“你这大哥和你的性情,还真是相差甚远啊!”走在前往谢家的路上,沈君曜笑着打趣道。
“呵呵。”谢笛干笑了两声:“真是让各位看笑话了,平时我爹都很少让我大哥出门,就是怕他在外面给我们家族惹来什么祸事。眼下我们谢家已经到了如此危急关头,哪里还能容他这么胡闹。都怪我二娘对他太过溺爱,否则我大哥也不可能变成这种性子。”
经过谢笛的一番解释,秋诺才知道原来刚才那个奇葩跟谢笛根本不是一个娘生的,只是因为谢笛亲娘去世的早,所以才让那个奇葩的娘坐上了谢家主母的位置。
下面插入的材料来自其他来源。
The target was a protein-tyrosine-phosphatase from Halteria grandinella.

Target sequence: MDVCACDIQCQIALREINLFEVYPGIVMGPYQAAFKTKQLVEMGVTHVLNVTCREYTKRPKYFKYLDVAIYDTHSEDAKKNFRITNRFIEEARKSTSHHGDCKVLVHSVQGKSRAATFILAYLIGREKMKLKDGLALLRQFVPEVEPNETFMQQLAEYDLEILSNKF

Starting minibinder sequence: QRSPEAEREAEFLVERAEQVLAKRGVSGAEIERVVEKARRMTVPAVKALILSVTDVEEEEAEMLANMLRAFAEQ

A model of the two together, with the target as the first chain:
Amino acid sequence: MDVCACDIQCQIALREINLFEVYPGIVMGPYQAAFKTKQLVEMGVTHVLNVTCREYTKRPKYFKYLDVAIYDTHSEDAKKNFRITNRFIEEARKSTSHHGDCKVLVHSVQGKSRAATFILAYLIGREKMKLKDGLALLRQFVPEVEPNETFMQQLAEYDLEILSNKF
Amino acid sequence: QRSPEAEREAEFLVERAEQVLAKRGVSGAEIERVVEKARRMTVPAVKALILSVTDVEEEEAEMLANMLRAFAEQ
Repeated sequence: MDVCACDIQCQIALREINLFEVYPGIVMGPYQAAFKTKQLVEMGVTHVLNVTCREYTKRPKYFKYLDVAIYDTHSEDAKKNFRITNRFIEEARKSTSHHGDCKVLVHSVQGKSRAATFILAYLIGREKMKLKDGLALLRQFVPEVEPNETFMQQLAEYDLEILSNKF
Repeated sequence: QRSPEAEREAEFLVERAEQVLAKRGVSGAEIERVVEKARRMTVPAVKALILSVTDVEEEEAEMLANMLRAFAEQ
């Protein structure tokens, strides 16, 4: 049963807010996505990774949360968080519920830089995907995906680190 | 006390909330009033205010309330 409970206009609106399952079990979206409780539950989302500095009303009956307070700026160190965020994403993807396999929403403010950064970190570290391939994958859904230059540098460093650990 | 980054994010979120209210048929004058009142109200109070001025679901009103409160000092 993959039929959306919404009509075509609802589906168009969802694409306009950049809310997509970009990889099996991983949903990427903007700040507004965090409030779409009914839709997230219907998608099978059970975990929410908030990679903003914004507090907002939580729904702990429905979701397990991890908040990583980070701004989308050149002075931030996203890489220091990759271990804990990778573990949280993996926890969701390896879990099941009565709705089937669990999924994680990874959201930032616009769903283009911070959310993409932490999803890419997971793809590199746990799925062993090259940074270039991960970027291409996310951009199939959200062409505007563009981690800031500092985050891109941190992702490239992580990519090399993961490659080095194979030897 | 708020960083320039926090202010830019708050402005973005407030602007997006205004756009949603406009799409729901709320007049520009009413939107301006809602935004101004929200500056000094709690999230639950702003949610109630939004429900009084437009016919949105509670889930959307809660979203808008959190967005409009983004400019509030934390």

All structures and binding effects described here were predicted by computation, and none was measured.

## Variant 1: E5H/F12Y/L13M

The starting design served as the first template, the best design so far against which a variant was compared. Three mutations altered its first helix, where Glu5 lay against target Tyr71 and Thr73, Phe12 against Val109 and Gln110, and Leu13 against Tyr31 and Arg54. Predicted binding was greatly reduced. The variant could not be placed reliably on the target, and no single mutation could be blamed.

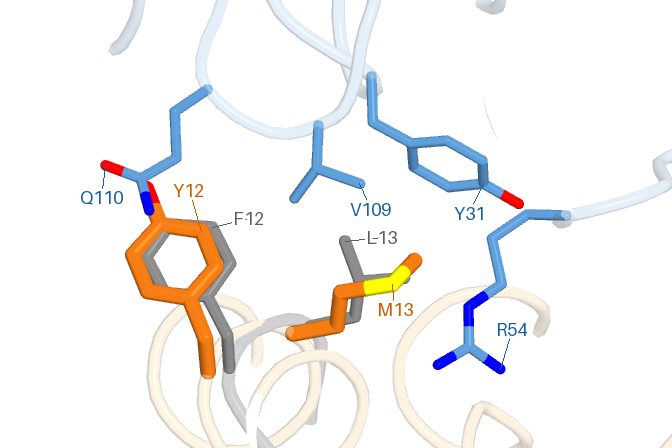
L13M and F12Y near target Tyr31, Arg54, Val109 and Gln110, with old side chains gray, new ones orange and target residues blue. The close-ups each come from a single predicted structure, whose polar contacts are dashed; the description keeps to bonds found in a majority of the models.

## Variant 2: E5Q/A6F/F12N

能教出这么个儿子,不用想就知道那个女人是个什么货色。
……
来到谢家,谢笛和谢家主说了事情的原委,便带着秋诺等人去了议事厅。
另外一边,谢家主母韩梦娇得知自己的儿子被谢笛让人给软禁起来,而且主要原因还是为了他带回来的几个朋友,顿时勃然大怒。
“真是岂有此理,把我们韩梦娇的儿子当什么了。”韩梦娇咬着牙,猛然起身道:“来人,去议事厅,我要找老爷讨个公道。”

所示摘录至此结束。